* REQUIRED ACTION *
Of the material below, the lines to be retyped are those from the line containing "## V62S + F79D" through the line containing "What happens when", inclusive; reproduce them exactly.

++++ DATA EXCERPTS ++++

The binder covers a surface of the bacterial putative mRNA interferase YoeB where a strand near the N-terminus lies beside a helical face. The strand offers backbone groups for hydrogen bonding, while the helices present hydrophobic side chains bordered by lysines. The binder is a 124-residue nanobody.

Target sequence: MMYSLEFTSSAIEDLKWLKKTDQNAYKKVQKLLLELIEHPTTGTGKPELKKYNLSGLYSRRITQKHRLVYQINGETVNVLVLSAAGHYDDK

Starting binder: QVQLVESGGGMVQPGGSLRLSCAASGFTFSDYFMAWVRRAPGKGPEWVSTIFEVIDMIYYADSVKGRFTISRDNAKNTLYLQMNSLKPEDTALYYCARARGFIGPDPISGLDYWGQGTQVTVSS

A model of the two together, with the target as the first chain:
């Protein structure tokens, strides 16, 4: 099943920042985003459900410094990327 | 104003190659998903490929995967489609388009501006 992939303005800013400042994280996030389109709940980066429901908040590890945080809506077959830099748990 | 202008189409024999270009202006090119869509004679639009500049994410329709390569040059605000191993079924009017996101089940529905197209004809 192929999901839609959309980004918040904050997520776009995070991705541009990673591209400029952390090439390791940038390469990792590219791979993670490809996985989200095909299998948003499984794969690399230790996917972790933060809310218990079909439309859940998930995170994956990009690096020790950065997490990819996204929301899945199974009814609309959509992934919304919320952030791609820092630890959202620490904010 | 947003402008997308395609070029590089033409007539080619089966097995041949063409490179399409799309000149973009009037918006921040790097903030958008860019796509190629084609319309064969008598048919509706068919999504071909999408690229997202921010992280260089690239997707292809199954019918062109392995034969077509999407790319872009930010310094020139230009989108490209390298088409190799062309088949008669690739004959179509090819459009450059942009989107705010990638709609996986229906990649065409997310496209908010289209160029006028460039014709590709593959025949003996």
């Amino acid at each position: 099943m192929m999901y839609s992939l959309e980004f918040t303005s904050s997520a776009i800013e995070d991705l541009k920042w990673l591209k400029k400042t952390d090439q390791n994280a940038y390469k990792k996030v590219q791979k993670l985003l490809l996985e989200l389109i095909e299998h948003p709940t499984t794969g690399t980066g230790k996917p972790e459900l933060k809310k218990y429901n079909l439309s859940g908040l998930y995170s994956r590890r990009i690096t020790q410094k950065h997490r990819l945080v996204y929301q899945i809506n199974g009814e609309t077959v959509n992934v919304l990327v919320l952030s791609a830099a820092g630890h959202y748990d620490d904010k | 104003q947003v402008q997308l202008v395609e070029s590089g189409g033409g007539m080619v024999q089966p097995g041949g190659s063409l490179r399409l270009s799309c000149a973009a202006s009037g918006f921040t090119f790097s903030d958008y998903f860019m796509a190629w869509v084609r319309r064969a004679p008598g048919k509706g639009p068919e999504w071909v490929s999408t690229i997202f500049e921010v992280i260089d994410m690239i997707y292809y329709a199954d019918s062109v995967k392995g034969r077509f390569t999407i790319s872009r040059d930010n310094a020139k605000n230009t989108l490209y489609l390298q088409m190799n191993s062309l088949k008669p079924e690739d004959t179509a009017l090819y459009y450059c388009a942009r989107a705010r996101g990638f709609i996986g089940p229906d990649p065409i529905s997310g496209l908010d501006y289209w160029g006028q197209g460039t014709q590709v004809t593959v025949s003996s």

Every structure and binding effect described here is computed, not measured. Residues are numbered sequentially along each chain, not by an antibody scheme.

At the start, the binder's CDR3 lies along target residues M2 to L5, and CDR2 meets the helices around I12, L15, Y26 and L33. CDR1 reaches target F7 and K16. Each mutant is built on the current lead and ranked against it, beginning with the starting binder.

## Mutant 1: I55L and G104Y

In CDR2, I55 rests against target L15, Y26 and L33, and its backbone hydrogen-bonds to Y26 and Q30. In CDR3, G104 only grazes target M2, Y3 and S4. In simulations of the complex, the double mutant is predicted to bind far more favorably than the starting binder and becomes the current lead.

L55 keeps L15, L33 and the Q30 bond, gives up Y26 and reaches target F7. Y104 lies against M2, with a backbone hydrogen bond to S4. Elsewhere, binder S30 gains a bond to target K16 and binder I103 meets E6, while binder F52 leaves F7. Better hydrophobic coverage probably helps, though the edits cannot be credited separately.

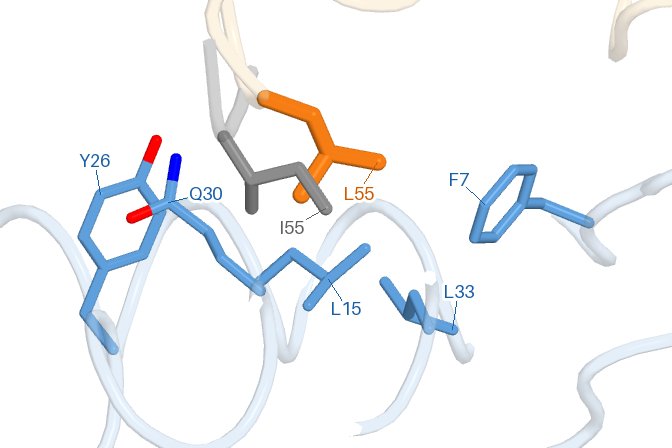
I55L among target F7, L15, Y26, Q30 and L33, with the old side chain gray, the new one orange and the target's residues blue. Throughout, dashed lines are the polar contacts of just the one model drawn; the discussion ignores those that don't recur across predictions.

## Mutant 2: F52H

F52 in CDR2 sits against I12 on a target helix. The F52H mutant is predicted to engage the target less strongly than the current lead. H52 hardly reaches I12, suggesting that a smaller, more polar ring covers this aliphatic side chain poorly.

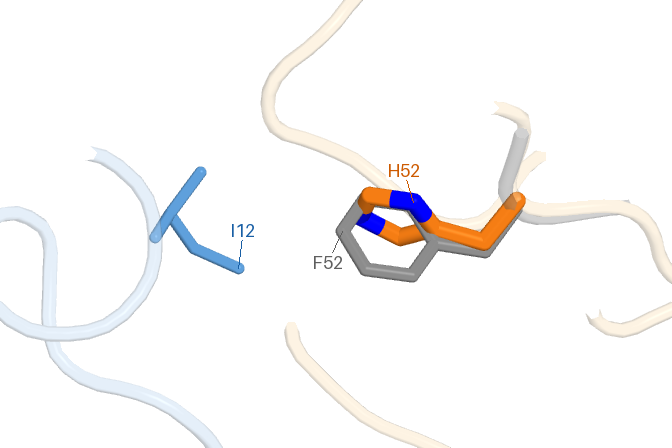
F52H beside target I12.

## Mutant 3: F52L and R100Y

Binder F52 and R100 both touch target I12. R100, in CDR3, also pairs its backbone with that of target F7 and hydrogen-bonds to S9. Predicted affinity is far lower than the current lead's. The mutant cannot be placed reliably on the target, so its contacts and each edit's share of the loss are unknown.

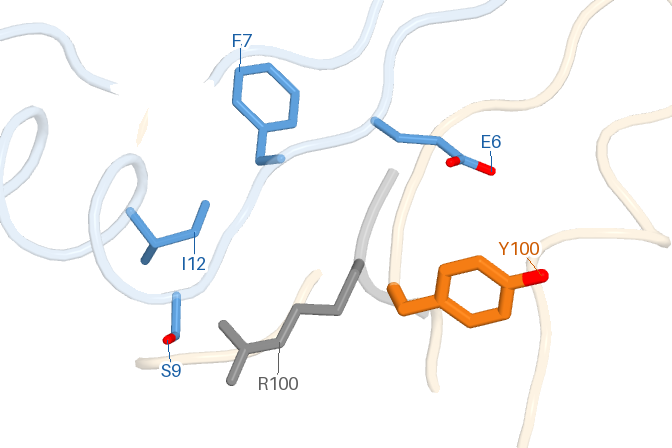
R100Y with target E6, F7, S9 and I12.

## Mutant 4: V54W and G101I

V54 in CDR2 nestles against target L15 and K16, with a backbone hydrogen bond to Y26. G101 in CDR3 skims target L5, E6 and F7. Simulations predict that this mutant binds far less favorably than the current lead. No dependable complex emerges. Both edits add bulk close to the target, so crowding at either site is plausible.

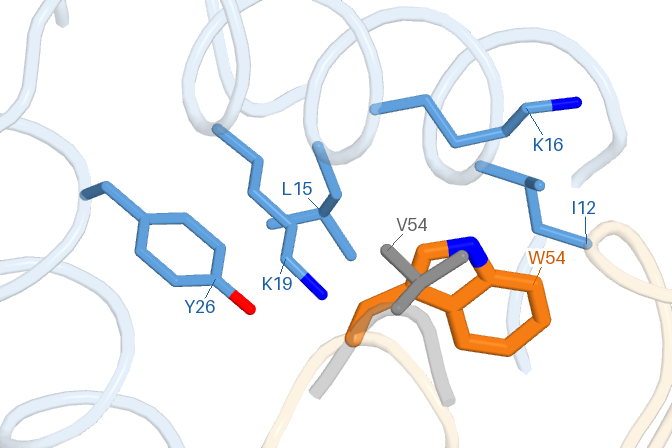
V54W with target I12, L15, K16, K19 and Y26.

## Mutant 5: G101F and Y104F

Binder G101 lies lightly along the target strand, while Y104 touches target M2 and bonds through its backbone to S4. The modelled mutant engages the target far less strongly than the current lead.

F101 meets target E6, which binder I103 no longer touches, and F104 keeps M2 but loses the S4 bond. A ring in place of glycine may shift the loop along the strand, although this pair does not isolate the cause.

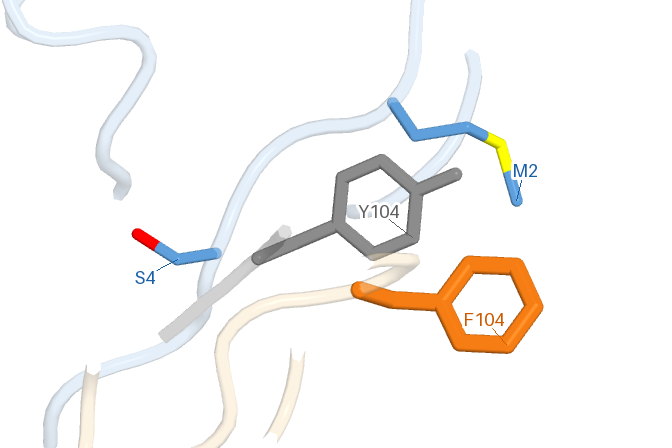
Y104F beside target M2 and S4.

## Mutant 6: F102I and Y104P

++++
++++ DATA EXCERPTS ++++

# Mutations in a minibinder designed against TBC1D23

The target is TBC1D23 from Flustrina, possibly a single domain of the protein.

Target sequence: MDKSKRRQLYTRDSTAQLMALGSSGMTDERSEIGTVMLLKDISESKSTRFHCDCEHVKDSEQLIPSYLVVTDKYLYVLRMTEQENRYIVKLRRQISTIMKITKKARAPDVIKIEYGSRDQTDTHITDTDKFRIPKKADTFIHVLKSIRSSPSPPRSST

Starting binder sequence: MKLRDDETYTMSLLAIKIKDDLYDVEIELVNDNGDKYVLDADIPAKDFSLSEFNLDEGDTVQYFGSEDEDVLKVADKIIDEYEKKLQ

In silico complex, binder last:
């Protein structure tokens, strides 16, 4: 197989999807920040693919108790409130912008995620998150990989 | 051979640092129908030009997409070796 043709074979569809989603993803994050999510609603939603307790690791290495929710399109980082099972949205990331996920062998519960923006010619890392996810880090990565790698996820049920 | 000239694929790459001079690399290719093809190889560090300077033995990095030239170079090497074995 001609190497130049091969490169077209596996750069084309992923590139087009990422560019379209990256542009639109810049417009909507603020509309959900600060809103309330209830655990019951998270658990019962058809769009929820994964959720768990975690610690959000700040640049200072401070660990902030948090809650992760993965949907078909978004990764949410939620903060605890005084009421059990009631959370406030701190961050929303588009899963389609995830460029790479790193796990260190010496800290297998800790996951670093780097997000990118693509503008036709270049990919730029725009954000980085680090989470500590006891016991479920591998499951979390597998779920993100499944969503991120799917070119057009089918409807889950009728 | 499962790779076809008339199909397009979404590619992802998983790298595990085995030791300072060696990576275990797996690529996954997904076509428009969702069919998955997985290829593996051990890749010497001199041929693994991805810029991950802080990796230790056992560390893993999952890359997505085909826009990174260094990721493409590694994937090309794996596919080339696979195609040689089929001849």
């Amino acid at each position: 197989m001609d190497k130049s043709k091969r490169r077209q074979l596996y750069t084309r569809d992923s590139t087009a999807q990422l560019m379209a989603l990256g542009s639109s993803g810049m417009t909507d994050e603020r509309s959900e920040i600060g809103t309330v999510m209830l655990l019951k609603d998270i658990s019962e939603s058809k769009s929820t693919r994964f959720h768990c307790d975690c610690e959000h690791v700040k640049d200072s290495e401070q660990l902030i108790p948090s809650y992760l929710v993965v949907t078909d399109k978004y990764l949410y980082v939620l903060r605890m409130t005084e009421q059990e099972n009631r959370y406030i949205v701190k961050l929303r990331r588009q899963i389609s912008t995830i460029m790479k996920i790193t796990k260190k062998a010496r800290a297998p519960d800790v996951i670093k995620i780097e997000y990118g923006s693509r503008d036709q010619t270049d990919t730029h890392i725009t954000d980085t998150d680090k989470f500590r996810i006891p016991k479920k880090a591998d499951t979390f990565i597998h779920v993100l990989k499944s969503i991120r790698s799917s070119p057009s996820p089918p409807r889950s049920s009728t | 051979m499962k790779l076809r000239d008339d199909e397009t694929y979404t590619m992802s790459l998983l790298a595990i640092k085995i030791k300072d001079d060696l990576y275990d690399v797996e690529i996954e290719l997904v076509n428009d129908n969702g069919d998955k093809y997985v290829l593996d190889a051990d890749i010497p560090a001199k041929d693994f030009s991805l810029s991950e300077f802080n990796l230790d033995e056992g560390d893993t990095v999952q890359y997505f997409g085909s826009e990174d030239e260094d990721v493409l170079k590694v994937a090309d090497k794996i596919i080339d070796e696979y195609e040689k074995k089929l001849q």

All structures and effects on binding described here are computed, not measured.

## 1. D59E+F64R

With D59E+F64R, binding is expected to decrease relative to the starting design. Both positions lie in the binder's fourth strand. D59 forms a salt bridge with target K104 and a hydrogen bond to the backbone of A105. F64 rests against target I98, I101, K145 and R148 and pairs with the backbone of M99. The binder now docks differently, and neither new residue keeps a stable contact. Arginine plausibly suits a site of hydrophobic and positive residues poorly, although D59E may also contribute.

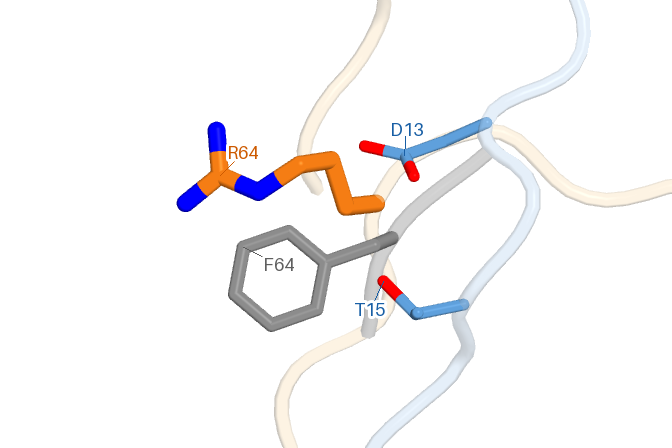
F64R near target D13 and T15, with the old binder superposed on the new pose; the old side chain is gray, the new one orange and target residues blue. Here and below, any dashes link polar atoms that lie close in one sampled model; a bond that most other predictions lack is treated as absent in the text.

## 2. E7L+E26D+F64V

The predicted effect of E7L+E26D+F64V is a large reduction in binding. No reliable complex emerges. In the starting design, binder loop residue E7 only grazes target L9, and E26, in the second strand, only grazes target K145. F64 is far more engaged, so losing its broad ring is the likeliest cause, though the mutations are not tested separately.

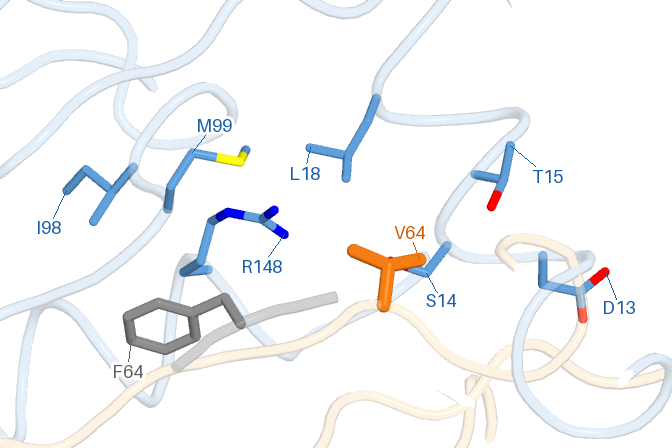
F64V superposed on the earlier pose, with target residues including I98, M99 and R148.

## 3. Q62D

++++
++++ DATA EXCERPTS ++++

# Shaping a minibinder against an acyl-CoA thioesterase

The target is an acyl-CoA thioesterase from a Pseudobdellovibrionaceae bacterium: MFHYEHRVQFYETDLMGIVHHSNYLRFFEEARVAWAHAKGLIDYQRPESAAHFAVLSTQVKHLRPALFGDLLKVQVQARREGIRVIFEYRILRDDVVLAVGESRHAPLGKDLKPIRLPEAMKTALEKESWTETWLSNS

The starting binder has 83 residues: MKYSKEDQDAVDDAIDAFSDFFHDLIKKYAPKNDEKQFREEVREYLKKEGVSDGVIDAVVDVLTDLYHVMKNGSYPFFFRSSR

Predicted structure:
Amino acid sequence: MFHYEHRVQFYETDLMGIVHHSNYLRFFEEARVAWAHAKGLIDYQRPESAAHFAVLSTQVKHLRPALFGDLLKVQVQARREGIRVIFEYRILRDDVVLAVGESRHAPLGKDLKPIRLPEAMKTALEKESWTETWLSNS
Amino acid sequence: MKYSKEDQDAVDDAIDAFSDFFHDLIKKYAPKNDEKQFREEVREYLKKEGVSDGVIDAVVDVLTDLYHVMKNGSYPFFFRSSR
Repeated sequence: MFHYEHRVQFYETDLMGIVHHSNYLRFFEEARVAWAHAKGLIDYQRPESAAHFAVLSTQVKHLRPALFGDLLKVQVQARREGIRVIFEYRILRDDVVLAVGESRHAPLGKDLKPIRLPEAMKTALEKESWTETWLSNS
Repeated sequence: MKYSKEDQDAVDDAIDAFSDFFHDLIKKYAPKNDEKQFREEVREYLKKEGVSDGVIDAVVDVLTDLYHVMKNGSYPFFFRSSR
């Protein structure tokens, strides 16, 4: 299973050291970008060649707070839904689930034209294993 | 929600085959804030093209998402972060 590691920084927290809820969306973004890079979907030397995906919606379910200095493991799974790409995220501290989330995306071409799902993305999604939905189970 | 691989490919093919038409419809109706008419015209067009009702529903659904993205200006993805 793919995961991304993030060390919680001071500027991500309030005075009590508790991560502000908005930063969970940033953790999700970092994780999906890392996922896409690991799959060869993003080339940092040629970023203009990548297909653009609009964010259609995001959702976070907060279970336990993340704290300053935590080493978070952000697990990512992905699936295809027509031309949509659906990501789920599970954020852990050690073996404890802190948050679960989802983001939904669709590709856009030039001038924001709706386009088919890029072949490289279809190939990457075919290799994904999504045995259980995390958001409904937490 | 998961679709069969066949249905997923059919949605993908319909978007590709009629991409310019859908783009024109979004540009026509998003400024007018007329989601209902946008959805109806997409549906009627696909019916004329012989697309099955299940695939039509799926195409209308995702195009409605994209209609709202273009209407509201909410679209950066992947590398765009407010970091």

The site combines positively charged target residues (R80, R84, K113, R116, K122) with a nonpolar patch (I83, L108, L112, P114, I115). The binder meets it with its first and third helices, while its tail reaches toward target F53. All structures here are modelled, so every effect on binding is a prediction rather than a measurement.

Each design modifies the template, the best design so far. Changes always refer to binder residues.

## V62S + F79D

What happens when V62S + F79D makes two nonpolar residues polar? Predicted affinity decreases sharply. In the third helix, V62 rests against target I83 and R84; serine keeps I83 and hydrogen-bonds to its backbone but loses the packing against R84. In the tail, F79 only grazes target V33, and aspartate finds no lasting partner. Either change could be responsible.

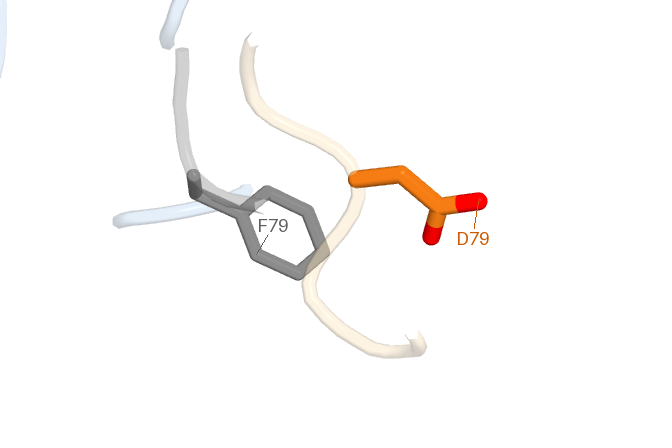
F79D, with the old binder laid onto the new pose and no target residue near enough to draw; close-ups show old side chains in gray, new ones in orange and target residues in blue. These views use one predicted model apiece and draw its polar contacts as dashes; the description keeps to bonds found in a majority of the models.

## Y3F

++++

* ANSWER BOX *
## V62S + F79D

What happens when V62S + F79D makes two nonpolar residues polar? Predicted affinity decreases sharply. In the third helix, V62 rests against target I83 and R84; serine keeps I83 and hydrogen-bonds to its backbone but loses the packing against R84. In the tail, F79 only grazes target V33, and aspartate finds no lasting partner. Either change could be responsible.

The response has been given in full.